*WHAT YOU NEED TO DO*
Looking at the data that follows, count the lines containing the word "against" and write down only that count.

*EXERCISE DATA*
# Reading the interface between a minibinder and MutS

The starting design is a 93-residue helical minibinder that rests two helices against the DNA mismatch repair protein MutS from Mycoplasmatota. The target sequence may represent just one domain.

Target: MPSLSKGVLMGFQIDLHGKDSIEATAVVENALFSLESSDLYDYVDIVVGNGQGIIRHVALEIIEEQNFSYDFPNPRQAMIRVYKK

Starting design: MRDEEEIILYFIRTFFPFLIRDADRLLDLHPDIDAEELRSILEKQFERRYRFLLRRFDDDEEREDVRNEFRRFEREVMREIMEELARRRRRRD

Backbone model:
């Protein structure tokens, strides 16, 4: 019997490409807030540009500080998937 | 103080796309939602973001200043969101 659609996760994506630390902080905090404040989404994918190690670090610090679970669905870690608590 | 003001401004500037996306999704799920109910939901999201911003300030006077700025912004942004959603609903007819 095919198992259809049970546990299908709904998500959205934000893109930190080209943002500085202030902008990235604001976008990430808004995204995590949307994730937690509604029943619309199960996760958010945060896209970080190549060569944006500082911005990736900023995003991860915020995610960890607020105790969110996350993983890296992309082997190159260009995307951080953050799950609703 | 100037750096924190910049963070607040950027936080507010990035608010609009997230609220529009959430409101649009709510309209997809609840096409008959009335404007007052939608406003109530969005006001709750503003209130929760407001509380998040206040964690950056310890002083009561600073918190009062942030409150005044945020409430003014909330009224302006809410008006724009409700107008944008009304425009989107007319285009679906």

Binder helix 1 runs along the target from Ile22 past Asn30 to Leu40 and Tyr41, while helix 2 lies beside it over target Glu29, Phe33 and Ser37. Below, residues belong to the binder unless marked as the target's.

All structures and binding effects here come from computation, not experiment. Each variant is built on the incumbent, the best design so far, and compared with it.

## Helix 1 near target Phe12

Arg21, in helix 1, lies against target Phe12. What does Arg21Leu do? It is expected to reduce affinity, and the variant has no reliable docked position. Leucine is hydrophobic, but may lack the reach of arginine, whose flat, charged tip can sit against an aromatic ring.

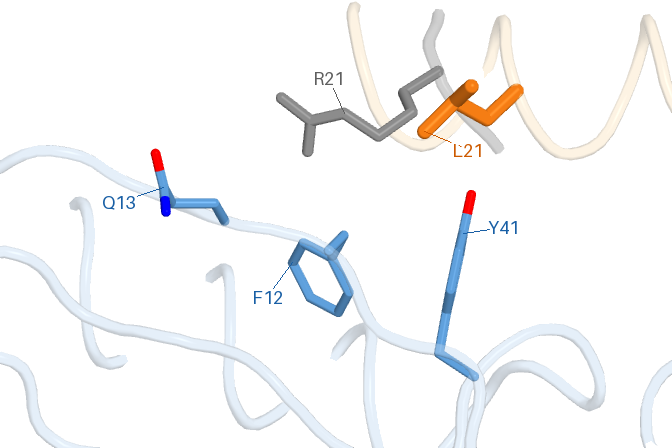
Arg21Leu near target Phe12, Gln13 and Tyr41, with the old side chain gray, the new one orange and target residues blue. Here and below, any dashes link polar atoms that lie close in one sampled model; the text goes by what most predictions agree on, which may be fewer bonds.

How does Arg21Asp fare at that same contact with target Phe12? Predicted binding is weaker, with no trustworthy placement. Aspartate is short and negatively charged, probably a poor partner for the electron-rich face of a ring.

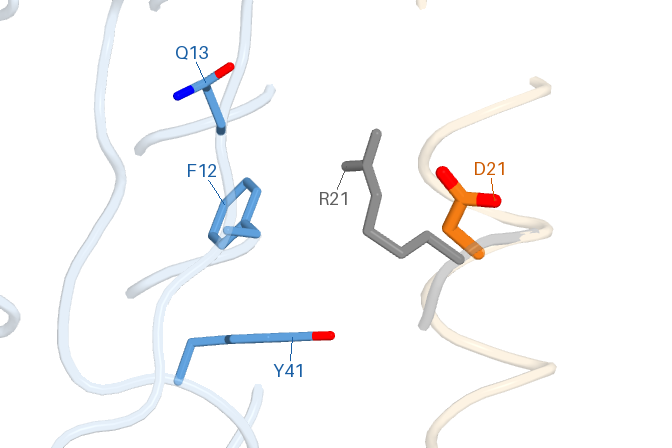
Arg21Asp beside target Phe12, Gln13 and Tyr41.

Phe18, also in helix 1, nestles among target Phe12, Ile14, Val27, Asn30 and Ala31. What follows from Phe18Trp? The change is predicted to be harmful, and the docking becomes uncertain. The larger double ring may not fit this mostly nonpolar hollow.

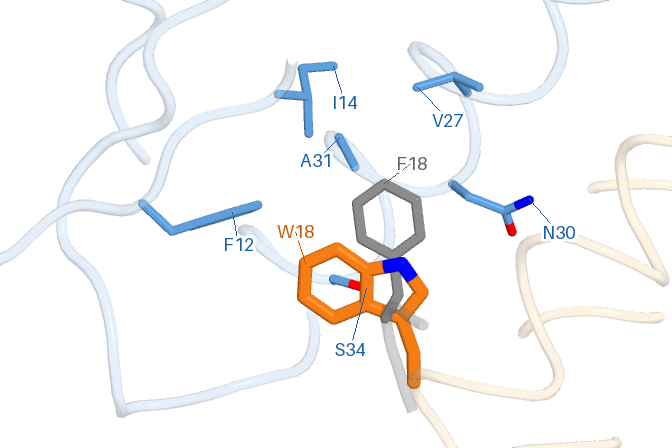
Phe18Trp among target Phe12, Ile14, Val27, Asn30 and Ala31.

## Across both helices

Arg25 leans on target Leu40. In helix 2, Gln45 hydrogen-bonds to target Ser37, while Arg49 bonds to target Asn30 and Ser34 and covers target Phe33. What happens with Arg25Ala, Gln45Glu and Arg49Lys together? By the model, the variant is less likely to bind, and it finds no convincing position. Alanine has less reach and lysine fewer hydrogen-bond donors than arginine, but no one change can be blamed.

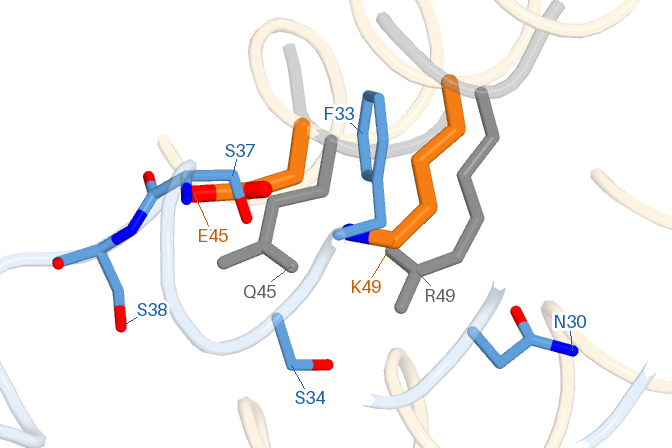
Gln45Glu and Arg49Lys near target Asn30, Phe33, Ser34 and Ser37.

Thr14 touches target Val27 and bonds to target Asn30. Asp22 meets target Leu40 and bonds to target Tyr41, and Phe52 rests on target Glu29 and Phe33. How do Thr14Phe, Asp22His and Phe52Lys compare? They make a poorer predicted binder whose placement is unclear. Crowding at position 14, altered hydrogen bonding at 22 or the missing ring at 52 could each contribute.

*RESULT OF THIS EXERCISE*
2